USCIS has reached the H-1B Cap for the Fiscal Year of 2019.  This year, 190,098 H-1B petitions were filed – an approximate 4.5% decrease from last year’s 199,000 filings and still significantly fewer than the record 236,000 H-1B petitions that were filed in 2016.  In other words, the number of H-1B filed for the last three (3) years is as follows:

  • 2018: 190,098
  • 2017: 199,000
  • 2016: 236,000

Of the 190,098 H-1B cap petitions that were filed, here is the breakdown between U.S. Master’s Cap filing and Regular Cap filings:

  • 95,885 U.S. advanced degree holders’ petitions, submitted towards the U.S. Master’s cap exemption of 20,000.
  • 94,213 petitions submitted towards the regular H-1B cap/standard quota of 65,000.

On April 11, USCIS conducted two (2) lotteries, the first of which selected enough cases to meet the cap of 20,000 for U.S. advanced degree holders.  A second lottery was conducted with the remaining 170,098 cases (including those with U.S. advanced degrees who did not make the 20,000 lottery), to fill the standard quota of 65,000.

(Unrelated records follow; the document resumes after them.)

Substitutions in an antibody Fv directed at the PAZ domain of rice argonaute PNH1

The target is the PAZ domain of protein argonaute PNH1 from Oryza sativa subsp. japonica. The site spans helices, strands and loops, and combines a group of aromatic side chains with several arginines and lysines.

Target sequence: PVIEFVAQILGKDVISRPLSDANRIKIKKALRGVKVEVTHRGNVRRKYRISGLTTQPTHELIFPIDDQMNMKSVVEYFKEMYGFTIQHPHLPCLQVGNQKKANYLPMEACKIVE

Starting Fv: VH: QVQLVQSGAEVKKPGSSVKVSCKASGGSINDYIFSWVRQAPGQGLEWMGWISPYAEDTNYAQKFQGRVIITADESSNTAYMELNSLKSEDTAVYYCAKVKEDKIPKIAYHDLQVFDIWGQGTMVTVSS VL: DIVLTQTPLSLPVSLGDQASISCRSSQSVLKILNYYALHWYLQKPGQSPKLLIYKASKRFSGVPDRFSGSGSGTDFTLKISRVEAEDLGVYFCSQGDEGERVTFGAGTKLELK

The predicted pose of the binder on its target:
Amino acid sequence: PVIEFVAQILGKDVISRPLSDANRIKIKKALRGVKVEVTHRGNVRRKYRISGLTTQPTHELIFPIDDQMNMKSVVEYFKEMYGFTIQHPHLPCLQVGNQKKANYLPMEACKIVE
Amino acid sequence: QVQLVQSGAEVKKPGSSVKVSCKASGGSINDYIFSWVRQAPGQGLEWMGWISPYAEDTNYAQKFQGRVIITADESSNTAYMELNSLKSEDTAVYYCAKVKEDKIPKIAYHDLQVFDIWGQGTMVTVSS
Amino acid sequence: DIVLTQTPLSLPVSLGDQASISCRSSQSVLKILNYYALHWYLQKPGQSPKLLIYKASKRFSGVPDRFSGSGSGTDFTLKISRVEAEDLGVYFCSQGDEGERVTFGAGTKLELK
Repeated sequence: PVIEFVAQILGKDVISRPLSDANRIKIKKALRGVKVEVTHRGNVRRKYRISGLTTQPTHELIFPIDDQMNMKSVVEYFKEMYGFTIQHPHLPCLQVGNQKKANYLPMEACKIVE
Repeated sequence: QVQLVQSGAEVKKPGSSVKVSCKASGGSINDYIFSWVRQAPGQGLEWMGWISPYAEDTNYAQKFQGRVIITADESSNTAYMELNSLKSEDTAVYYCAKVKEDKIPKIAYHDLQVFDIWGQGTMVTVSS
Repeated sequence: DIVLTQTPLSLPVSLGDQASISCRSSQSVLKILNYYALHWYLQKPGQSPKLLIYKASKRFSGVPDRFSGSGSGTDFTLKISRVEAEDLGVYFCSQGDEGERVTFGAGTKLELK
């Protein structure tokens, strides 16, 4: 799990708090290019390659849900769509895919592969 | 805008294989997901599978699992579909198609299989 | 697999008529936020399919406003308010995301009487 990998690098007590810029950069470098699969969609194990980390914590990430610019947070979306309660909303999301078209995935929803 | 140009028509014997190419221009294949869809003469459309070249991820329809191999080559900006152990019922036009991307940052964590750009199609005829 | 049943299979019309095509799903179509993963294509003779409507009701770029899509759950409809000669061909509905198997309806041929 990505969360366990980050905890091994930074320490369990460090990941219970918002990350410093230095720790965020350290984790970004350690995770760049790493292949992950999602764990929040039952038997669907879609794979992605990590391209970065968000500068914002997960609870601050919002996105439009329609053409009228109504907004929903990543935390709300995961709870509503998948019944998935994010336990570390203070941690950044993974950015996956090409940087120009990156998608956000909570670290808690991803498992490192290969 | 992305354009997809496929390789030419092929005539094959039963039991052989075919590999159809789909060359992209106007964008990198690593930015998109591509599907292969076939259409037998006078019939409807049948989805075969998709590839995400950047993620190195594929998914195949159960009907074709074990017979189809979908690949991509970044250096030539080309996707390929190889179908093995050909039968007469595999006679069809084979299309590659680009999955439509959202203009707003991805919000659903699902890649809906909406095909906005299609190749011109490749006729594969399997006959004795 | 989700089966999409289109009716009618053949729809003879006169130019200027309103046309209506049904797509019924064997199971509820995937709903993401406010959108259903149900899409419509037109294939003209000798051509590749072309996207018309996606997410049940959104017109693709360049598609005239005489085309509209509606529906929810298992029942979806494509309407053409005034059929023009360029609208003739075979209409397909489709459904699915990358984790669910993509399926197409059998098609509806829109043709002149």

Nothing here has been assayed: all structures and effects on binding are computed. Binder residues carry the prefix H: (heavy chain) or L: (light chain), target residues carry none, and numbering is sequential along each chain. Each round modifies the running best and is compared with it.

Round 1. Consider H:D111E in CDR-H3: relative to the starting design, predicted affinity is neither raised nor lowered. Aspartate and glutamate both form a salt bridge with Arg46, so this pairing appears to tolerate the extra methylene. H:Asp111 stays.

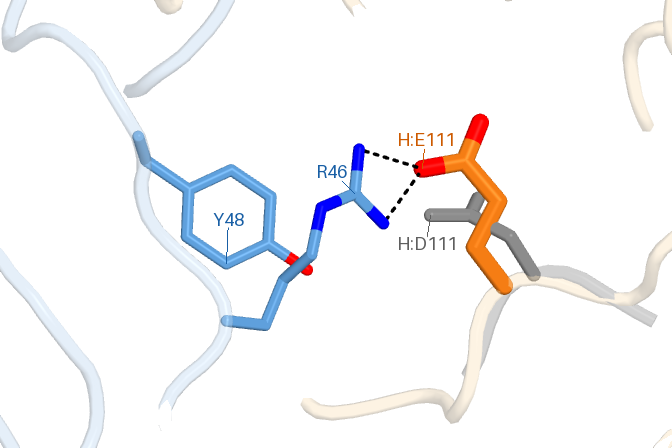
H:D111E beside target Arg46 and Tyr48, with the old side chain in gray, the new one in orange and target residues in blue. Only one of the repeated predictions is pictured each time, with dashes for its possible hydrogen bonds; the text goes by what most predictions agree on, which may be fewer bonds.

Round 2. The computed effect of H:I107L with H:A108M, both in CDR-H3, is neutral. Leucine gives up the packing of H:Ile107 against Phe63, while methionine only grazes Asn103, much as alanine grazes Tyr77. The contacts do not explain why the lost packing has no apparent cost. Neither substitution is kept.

Based on the above numbers released by USCIS, the % chance for being selected by the lottery was as follows:

  • 20.85% chance of being selected in the 1st advanced-degree lottery of 20,000.
  • 38.21% chance of selection for all other cases subject to the 2nd 65,000 lottery – including those with U.S. advanced degrees who were not selected in the first lottery.
  • U.S. advanced degree holders had higher chance for selection since those that do not make the 1st lottery get a second chance in the 2nd lottery.
  • Overall, the chance of selection for the H-1B Cap for the Fiscal Year of 2019 was approximately 44.71%.

Over the next few weeks, employers and their attorneys will begin receiving receipt notices via regular mail for those petitions which made the lottery and were selected for processing.  For those cases that were not selected in the lottery, USCIS will return the petitions and filing fees via regular mail.  While USCIS has not announced the timing of when unselected petitions and filing fees will be returned, they have announced that they expect to begin working on processing selected cap cases soon after they have been receipted.   However, due to high volumes of filings and a backlog of all other non-cap cases, employers should expect lengthy processing times for H-1B cap-cases.